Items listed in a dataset
%%

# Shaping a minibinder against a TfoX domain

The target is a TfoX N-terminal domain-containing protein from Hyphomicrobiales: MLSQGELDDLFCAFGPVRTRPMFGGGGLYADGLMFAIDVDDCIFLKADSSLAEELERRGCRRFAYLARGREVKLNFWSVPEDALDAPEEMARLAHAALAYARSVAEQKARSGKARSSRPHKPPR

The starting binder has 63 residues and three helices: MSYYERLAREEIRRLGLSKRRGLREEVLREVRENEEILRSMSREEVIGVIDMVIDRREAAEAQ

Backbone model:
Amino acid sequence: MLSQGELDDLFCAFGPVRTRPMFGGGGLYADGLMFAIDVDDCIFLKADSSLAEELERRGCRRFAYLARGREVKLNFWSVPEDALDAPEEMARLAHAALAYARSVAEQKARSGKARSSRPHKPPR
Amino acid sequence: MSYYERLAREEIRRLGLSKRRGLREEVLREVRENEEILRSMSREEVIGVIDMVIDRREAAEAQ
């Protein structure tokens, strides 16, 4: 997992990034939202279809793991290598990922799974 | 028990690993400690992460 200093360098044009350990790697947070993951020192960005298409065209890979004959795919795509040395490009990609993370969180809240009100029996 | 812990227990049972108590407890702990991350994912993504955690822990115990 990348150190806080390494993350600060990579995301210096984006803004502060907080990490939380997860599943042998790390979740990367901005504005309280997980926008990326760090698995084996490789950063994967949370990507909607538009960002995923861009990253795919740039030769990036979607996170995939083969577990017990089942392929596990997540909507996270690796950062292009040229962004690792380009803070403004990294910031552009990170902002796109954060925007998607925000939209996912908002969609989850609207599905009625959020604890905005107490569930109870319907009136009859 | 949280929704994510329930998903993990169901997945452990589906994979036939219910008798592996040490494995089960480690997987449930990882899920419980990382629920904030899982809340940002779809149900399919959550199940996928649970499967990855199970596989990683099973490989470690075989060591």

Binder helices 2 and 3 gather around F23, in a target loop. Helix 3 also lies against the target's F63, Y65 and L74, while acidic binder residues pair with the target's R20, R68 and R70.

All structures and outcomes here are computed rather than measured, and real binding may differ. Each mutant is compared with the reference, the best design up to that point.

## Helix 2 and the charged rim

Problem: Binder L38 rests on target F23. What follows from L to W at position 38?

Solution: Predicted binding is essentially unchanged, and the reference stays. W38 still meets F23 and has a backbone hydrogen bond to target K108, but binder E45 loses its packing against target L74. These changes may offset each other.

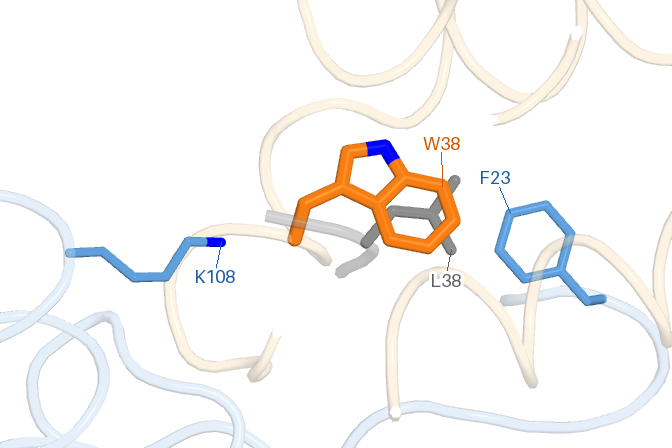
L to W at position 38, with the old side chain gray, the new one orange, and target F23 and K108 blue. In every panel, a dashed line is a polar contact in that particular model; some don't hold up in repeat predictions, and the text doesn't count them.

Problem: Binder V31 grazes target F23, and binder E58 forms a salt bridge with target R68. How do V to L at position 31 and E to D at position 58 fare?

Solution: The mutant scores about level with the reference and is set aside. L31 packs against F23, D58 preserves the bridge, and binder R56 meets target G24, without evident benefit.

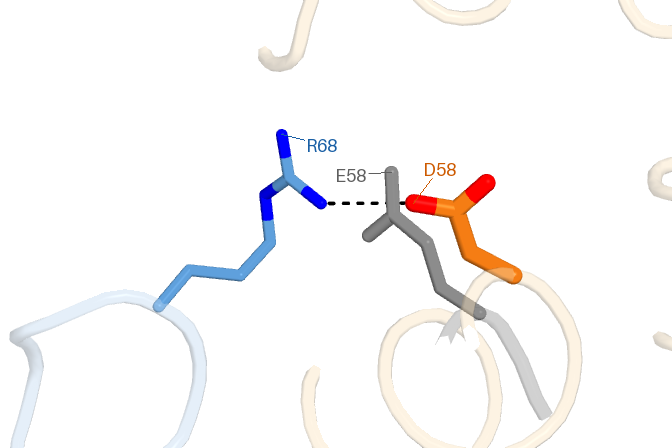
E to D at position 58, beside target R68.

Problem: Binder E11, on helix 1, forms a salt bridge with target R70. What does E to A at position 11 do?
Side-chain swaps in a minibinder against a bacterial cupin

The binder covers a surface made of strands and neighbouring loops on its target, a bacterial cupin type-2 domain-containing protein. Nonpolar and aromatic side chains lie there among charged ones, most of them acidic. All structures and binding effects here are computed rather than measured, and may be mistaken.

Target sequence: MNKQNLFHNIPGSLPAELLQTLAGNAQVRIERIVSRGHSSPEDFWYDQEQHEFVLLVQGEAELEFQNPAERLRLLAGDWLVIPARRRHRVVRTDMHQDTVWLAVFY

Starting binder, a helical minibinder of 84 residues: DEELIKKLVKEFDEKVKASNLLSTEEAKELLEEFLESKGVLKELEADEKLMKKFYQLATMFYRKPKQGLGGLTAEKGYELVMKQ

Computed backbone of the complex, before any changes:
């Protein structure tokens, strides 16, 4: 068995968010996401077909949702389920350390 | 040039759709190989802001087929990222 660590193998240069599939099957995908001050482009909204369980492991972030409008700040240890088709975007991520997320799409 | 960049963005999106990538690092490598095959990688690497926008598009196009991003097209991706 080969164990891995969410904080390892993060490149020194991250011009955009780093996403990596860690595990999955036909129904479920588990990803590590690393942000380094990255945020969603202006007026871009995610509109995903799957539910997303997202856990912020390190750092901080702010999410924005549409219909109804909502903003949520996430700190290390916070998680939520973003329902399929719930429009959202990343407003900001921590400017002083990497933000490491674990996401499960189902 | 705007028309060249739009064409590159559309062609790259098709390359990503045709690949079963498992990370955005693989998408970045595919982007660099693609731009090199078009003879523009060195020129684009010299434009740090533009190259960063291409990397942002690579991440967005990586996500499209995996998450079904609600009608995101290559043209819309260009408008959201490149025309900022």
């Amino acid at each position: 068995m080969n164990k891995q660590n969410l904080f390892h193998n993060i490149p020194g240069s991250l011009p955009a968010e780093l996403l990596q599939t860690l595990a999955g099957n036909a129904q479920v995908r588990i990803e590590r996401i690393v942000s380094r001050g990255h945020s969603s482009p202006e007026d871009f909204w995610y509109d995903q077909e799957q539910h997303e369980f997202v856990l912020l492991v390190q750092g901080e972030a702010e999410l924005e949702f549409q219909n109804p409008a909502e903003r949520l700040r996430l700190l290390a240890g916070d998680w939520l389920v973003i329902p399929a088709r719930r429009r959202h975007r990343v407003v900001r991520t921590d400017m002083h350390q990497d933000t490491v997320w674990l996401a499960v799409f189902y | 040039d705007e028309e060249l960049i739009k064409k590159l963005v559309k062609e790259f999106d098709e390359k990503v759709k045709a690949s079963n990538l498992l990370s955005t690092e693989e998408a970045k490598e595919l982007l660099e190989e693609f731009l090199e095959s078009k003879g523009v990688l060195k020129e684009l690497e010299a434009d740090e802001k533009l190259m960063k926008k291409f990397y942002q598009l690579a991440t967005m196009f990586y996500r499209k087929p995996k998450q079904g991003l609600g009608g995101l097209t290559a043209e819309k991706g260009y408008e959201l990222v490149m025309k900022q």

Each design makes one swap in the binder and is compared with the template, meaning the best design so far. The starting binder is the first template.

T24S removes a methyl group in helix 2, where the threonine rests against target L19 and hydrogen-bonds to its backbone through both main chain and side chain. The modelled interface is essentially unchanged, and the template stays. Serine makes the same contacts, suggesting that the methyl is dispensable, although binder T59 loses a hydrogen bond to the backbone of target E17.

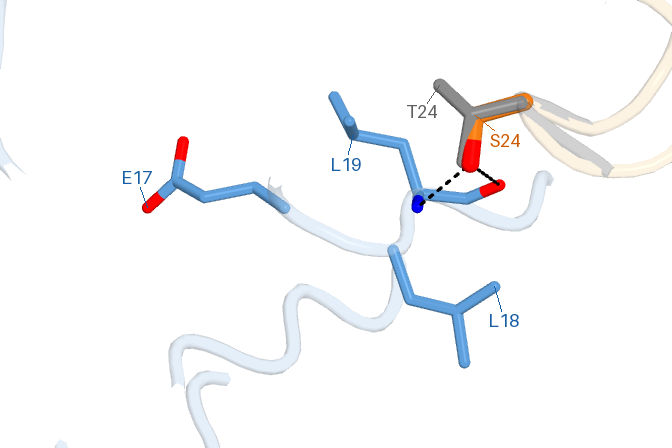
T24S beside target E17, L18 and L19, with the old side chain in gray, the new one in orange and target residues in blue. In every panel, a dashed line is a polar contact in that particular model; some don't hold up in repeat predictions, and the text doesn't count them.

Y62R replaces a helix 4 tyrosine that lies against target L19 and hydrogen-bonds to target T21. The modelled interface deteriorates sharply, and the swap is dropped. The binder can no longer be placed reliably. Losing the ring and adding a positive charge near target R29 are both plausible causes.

%%

YOUR GOAL: Each line above has to be returned exactly. Drop the pictures.

RESULT OF THIS EXERCISE:
# Shaping a minibinder against a TfoX domain

The target is a TfoX N-terminal domain-containing protein from Hyphomicrobiales: MLSQGELDDLFCAFGPVRTRPMFGGGGLYADGLMFAIDVDDCIFLKADSSLAEELERRGCRRFAYLARGREVKLNFWSVPEDALDAPEEMARLAHAALAYARSVAEQKARSGKARSSRPHKPPR

The starting binder has 63 residues and three helices: MSYYERLAREEIRRLGLSKRRGLREEVLREVRENEEILRSMSREEVIGVIDMVIDRREAAEAQ

Backbone model:
Amino acid sequence: MLSQGELDDLFCAFGPVRTRPMFGGGGLYADGLMFAIDVDDCIFLKADSSLAEELERRGCRRFAYLARGREVKLNFWSVPEDALDAPEEMARLAHAALAYARSVAEQKARSGKARSSRPHKPPR
Amino acid sequence: MSYYERLAREEIRRLGLSKRRGLREEVLREVRENEEILRSMSREEVIGVIDMVIDRREAAEAQ
């Protein structure tokens, strides 16, 4: 997992990034939202279809793991290598990922799974 | 028990690993400690992460 200093360098044009350990790697947070993951020192960005298409065209890979004959795919795509040395490009990609993370969180809240009100029996 | 812990227990049972108590407890702990991350994912993504955690822990115990 990348150190806080390494993350600060990579995301210096984006803004502060907080990490939380997860599943042998790390979740990367901005504005309280997980926008990326760090698995084996490789950063994967949370990507909607538009960002995923861009990253795919740039030769990036979607996170995939083969577990017990089942392929596990997540909507996270690796950062292009040229962004690792380009803070403004990294910031552009990170902002796109954060925007998607925000939209996912908002969609989850609207599905009625959020604890905005107490569930109870319907009136009859 | 949280929704994510329930998903993990169901997945452990589906994979036939219910008798592996040490494995089960480690997987449930990882899920419980990382629920904030899982809340940002779809149900399919959550199940996928649970499967990855199970596989990683099973490989470690075989060591």

Binder helices 2 and 3 gather around F23, in a target loop. Helix 3 also lies against the target's F63, Y65 and L74, while acidic binder residues pair with the target's R20, R68 and R70.

All structures and outcomes here are computed rather than measured, and real binding may differ. Each mutant is compared with the reference, the best design up to that point.

## Helix 2 and the charged rim

Problem: Binder L38 rests on target F23. What follows from L to W at position 38?

Solution: Predicted binding is essentially unchanged, and the reference stays. W38 still meets F23 and has a backbone hydrogen bond to target K108, but binder E45 loses its packing against target L74. These changes may offset each other.

L to W at position 38, with the old side chain gray, the new one orange, and target F23 and K108 blue. In every panel, a dashed line is a polar contact in that particular model; some don't hold up in repeat predictions, and the text doesn't count them.

Problem: Binder V31 grazes target F23, and binder E58 forms a salt bridge with target R68. How do V to L at position 31 and E to D at position 58 fare?

Solution: The mutant scores about level with the reference and is set aside. L31 packs against F23, D58 preserves the bridge, and binder R56 meets target G24, without evident benefit.

E to D at position 58, beside target R68.

Problem: Binder E11, on helix 1, forms a salt bridge with target R70. What does E to A at position 11 do?
Side-chain swaps in a minibinder against a bacterial cupin

The binder covers a surface made of strands and neighbouring loops on its target, a bacterial cupin type-2 domain-containing protein. Nonpolar and aromatic side chains lie there among charged ones, most of them acidic. All structures and binding effects here are computed rather than measured, and may be mistaken.

Target sequence: MNKQNLFHNIPGSLPAELLQTLAGNAQVRIERIVSRGHSSPEDFWYDQEQHEFVLLVQGEAELEFQNPAERLRLLAGDWLVIPARRRHRVVRTDMHQDTVWLAVFY

Starting binder, a helical minibinder of 84 residues: DEELIKKLVKEFDEKVKASNLLSTEEAKELLEEFLESKGVLKELEADEKLMKKFYQLATMFYRKPKQGLGGLTAEKGYELVMKQ

Computed backbone of the complex, before any changes:
């Protein structure tokens, strides 16, 4: 068995968010996401077909949702389920350390 | 040039759709190989802001087929990222 660590193998240069599939099957995908001050482009909204369980492991972030409008700040240890088709975007991520997320799409 | 960049963005999106990538690092490598095959990688690497926008598009196009991003097209991706 080969164990891995969410904080390892993060490149020194991250011009955009780093996403990596860690595990999955036909129904479920588990990803590590690393942000380094990255945020969603202006007026871009995610509109995903799957539910997303997202856990912020390190750092901080702010999410924005549409219909109804909502903003949520996430700190290390916070998680939520973003329902399929719930429009959202990343407003900001921590400017002083990497933000490491674990996401499960189902 | 705007028309060249739009064409590159559309062609790259098709390359990503045709690949079963498992990370955005693989998408970045595919982007660099693609731009090199078009003879523009060195020129684009010299434009740090533009190259960063291409990397942002690579991440967005990586996500499209995996998450079904609600009608995101290559043209819309260009408008959201490149025309900022």
């Amino acid at each position: 068995m080969n164990k891995q660590n969410l904080f390892h193998n993060i490149p020194g240069s991250l011009p955009a968010e780093l996403l990596q599939t860690l595990a999955g099957n036909a129904q479920v995908r588990i990803e590590r996401i690393v942000s380094r001050g990255h945020s969603s482009p202006e007026d871009f909204w995610y509109d995903q077909e799957q539910h997303e369980f997202v856990l912020l492991v390190q750092g901080e972030a702010e999410l924005e949702f549409q219909n109804p409008a909502e903003r949520l700040r996430l700190l290390a240890g916070d998680w939520l389920v973003i329902p399929a088709r719930r429009r959202h975007r990343v407003v900001r991520t921590d400017m002083h350390q990497d933000t490491v997320w674990l996401a499960v799409f189902y | 040039d705007e028309e060249l960049i739009k064409k590159l963005v559309k062609e790259f999106d098709e390359k990503v759709k045709a690949s079963n990538l498992l990370s955005t690092e693989e998408a970045k490598e595919l982007l660099e190989e693609f731009l090199e095959s078009k003879g523009v990688l060195k020129e684009l690497e010299a434009d740090e802001k533009l190259m960063k926008k291409f990397y942002q598009l690579a991440t967005m196009f990586y996500r499209k087929p995996k998450q079904g991003l609600g009608g995101l097209t290559a043209e819309k991706g260009y408008e959201l990222v490149m025309k900022q």

Each design makes one swap in the binder and is compared with the template, meaning the best design so far. The starting binder is the first template.

T24S removes a methyl group in helix 2, where the threonine rests against target L19 and hydrogen-bonds to its backbone through both main chain and side chain. The modelled interface is essentially unchanged, and the template stays. Serine makes the same contacts, suggesting that the methyl is dispensable, although binder T59 loses a hydrogen bond to the backbone of target E17.

T24S beside target E17, L18 and L19, with the old side chain in gray, the new one in orange and target residues in blue. In every panel, a dashed line is a polar contact in that particular model; some don't hold up in repeat predictions, and the text doesn't count them.

Y62R replaces a helix 4 tyrosine that lies against target L19 and hydrogen-bonds to target T21. The modelled interface deteriorates sharply, and the swap is dropped. The binder can no longer be placed reliably. Losing the ring and adding a positive charge near target R29 are both plausible causes.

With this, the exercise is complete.